Chao He

Traditional optics typically handles scalar beams or only partially controls the vectorial properties of light, failing to achieve precise dynamic control of high-dimensional beams in both input and output states. Therefore, comprehensive and dynamic control of light's polarization, phase, intensity, and other properties at every pixel within high-dimensional beam manipulation, along with its interaction with matter, remains a fundamental challenge.

Chao He focuses on high-dimensional light-field manipulation, with an emphasis on vectorial optics and photonics. By developing novel methods and devices, he has achieved dynamic, precise control over multiple properties of light, including its polarization, phase, and intensity.

Leveraging vectorial optical principle, Chao He's team aims to enable early cancer diagnosis and precise tumor grading/subtyping, presenting pathological interpretations in quantitative formats to advance virtual staining and digital pathology.
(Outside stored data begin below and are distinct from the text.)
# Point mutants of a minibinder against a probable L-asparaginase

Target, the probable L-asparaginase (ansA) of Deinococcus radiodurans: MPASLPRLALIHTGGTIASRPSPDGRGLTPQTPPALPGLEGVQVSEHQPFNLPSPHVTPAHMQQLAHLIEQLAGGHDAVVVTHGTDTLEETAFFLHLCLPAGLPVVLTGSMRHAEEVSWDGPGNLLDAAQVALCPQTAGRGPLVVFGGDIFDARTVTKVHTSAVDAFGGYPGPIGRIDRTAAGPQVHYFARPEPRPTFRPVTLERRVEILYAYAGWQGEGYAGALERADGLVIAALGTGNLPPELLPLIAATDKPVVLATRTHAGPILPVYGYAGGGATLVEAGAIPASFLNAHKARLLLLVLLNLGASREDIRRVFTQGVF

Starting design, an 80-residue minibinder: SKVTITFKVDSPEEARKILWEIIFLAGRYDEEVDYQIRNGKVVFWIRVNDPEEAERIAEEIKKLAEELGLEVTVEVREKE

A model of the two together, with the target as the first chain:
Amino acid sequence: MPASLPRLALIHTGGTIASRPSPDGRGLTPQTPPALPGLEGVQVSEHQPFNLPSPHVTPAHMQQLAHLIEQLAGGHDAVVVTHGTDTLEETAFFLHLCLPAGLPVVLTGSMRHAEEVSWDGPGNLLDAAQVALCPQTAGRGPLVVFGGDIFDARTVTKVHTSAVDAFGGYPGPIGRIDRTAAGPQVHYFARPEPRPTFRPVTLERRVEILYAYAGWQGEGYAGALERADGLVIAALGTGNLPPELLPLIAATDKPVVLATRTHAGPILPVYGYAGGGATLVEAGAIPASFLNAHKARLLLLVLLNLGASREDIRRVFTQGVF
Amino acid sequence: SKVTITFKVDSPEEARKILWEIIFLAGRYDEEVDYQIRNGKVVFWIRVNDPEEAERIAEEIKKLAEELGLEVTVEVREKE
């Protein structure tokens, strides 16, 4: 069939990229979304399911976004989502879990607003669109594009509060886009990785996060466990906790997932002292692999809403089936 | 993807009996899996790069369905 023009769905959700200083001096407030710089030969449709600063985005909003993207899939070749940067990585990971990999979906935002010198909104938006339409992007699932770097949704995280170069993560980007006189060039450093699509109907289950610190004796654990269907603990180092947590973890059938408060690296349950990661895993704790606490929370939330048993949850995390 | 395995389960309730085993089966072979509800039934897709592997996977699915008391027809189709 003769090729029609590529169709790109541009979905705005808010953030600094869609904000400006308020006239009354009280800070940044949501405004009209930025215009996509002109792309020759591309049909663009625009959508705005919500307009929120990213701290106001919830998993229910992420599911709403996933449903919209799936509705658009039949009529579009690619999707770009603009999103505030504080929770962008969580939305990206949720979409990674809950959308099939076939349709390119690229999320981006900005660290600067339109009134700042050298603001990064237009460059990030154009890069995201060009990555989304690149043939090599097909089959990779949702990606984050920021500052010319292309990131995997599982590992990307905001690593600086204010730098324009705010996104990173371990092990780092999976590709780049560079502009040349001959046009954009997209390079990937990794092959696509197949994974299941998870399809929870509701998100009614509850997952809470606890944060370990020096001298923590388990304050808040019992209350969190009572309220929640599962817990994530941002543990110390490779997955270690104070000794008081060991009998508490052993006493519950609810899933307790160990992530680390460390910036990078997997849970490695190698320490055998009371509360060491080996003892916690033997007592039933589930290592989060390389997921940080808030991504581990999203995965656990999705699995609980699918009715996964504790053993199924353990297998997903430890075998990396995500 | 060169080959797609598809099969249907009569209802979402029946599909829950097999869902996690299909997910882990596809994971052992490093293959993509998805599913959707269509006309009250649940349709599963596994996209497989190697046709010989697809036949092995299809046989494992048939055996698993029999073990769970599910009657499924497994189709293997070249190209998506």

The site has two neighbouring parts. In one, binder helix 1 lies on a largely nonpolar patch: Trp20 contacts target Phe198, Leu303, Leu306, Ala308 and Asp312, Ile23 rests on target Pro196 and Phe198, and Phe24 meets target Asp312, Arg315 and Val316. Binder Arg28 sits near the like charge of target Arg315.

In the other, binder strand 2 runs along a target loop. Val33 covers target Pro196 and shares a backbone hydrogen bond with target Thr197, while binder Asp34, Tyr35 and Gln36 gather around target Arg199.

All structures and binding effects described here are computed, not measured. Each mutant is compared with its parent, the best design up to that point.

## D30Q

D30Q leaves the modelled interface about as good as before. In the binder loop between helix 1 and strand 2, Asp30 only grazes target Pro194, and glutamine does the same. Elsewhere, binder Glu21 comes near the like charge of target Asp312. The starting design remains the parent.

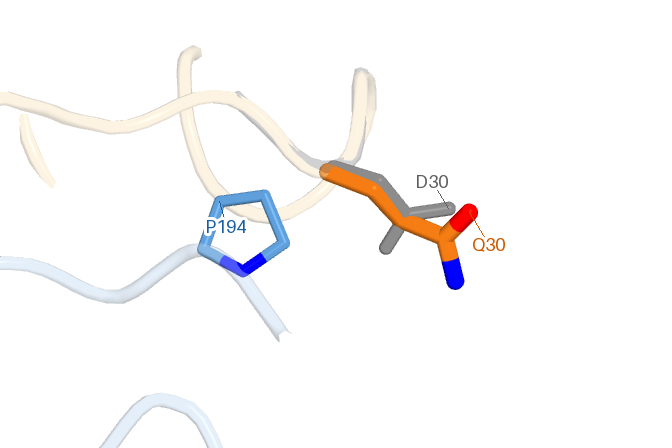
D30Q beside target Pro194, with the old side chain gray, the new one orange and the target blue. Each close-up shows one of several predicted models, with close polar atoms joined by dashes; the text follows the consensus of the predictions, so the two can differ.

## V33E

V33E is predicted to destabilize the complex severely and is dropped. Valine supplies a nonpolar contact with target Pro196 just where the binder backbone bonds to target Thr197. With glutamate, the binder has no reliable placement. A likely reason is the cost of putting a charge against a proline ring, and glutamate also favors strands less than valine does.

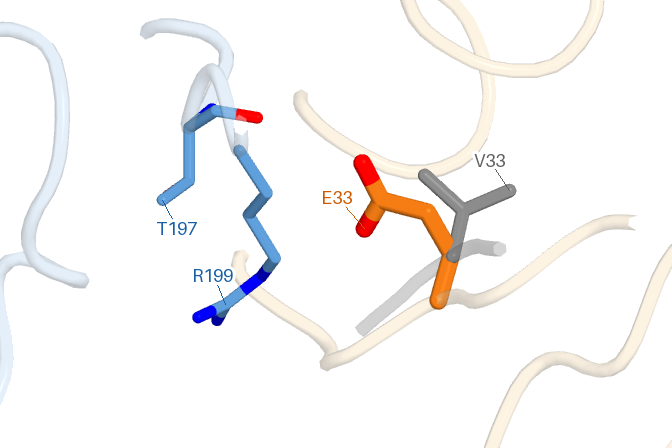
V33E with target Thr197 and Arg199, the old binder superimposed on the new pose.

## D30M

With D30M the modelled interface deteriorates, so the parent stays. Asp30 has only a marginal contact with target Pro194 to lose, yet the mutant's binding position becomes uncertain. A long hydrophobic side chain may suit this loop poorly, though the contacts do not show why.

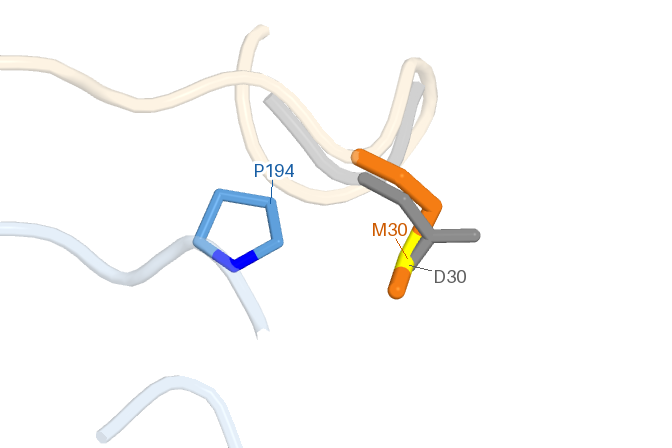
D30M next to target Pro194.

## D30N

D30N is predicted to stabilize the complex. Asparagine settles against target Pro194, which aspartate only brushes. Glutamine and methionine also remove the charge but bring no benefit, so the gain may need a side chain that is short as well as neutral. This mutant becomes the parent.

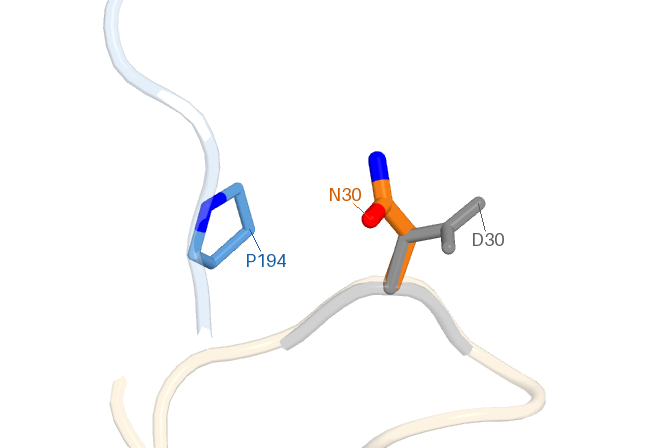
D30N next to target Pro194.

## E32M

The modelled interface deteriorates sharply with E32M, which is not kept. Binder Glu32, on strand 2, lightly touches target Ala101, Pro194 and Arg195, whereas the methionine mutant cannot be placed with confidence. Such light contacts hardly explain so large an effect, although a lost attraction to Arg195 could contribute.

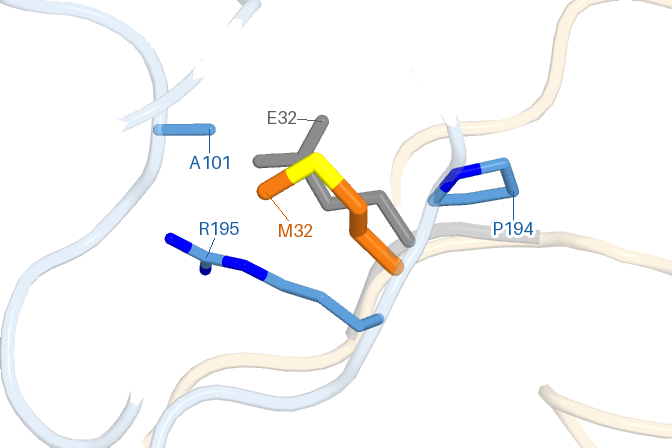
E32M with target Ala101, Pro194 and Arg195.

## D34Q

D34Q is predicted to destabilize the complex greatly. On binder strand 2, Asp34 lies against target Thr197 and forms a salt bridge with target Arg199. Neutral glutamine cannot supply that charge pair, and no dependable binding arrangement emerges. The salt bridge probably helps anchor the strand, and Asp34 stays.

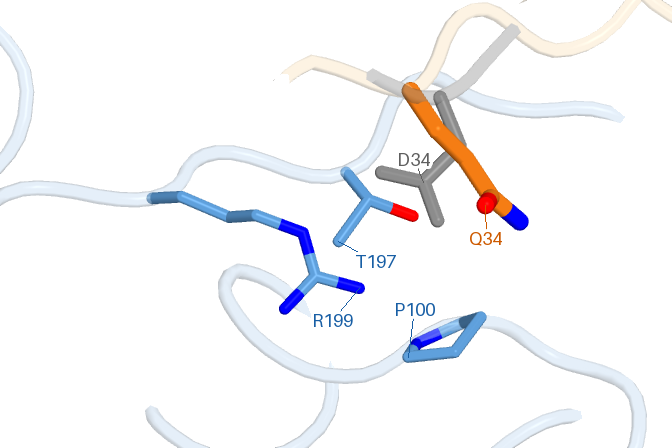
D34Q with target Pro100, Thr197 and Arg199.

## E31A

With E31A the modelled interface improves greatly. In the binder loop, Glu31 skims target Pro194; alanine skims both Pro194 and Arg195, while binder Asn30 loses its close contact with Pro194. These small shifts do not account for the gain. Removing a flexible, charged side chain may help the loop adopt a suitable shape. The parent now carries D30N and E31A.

He proposed and implemented “vectorial adaptive optics” to simultaneously correct both polarization and phase aberrations, significantly enhancing imaging quality and information fidelity in complex media. He also developed a “virtual pixel” technology using cascaded tunable elements, creating the first dynamically tunable arbitrary elliptical retarder array. This system enables arbitrary-to-arbitrary conversions of vectorial light fields, offering new solutions for high-throughput optical manipulation. Using this platform, he generated topologically protected optical skyrmions and demonstrated their robustness in perturbed environments, paving the way for novel optical communication, computing, and interconnect devices.

His research combines theoretical depth with practical implementation, delivering critical tools and introducing a new paradigm for biomedical imaging and next-generation optical information technologies.